While it took the DEA a few years to issue the proposed reg (the Act was passed in 2017), it was worth the wait. The general consensus from ACEP members who serve as EMS medical directors and the broader EMS community was that the DEA’s interpretation of the Act supports how EMS agencies treat patients across the country and will make it easier for EMS agencies to operate. In ACEP’s response to the reg, we thank the DEA for implementing the Act, but also point out some technical and clarifying comments and questions that we ask the DEA to address in the final reg.
Most of our comments focus on areas where we believe the DEA could provide even more flexibility to EMS agencies.
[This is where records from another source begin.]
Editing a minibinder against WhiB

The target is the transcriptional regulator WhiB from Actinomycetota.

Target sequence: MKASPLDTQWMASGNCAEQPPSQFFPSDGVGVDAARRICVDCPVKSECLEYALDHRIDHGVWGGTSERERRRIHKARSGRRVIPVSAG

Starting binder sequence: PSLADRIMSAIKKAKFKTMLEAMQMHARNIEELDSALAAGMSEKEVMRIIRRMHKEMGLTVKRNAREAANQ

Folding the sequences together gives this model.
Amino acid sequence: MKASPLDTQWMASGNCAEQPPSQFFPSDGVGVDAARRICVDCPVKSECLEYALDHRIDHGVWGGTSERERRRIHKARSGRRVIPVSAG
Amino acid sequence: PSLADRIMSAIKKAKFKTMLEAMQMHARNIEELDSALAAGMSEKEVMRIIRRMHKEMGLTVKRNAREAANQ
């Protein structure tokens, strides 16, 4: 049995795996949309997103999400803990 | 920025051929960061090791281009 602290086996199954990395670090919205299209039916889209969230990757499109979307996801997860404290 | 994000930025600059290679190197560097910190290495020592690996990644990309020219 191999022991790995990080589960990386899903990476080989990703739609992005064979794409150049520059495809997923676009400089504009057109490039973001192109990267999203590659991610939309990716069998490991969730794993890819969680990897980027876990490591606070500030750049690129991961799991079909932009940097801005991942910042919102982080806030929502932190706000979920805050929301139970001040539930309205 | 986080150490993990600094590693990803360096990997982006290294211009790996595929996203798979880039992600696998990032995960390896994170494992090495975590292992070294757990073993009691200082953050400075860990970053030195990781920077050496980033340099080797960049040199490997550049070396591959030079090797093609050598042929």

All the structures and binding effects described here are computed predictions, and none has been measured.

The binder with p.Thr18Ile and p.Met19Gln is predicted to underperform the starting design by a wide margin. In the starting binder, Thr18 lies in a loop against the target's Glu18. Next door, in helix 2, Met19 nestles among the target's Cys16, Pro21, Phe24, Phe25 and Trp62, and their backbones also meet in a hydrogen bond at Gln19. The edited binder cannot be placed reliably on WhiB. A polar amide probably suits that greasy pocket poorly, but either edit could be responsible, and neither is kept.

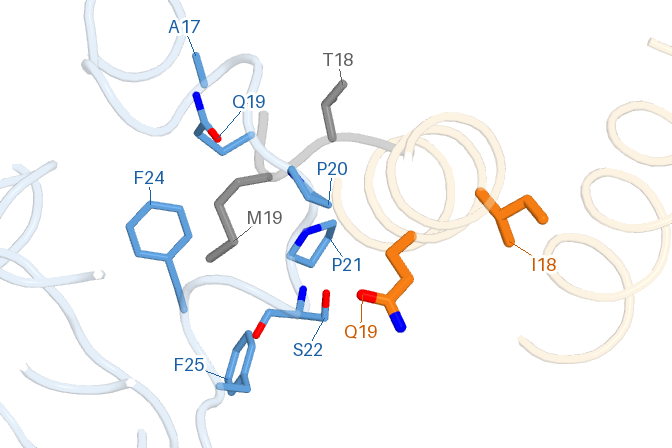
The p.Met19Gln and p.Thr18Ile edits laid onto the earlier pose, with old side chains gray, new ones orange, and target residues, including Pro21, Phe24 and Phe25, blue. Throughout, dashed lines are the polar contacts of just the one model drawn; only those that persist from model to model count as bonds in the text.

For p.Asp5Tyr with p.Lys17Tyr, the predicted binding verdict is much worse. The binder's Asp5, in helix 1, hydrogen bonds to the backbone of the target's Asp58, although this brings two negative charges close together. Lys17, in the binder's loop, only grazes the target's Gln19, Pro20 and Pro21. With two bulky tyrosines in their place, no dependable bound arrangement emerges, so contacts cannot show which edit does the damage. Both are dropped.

For example, the DEA includes strict requirements around where and how EMS vehicles can store controlled substances before a patient encounter occurs. Under the reg, EMS vehicles that store controlled substances must be housed in enclosed structures (called “stationhouses”)—which may be impossible depending on the size of the vehicle. We therefore request that the DEA broaden the definition of stationhouse to accommodate larger and outdoor vehicles. Further, the DEA provides uniform instructions on how EMS vehicles must store controlled substances—and since not all EMS vehicles have the same storage capabilities, we ask the DEA to grant EMS agencies some degree of flexibility when deciding how to appropriately secure controlled substances in their vehicles.
Another concern that we raise relates to recordkeeping requirements that EMS agencies must comply with when administering controlled substances pursuant to verbal and standing orders. In the reg, the DEA outlines a long list of records that must be kept for each dose of controlled substances that is administered under a standing or verbal order including the initials of the medical director or authorizing medical professional who issued the order. Having physician medical directors provide their initials in a log every time a controlled substance is administered is extremely burdensome and many even be logistically impossible if the medical director’s jurisdiction covers a wide area. We believe that the DEA must allow for electronic signatures from physician medical directors and/or provide an alternative, less burdensome approach to meeting the initialing requirements in the final reg.
These issues aside, we are overall pleased with the reg and look forward to seeing it finalized in the near future. We also hope to work with the DEA on this and other issues that relate to the use of controlled substances to treat patients. As we continue to tackle the opioid pandemic, the DEA will be a key partner in ensuring that physicians and other heath care professionals have the flexibility they need to appropriately serve their patients, while also making sure that controlled substances are kept secure and used for their intended purposes.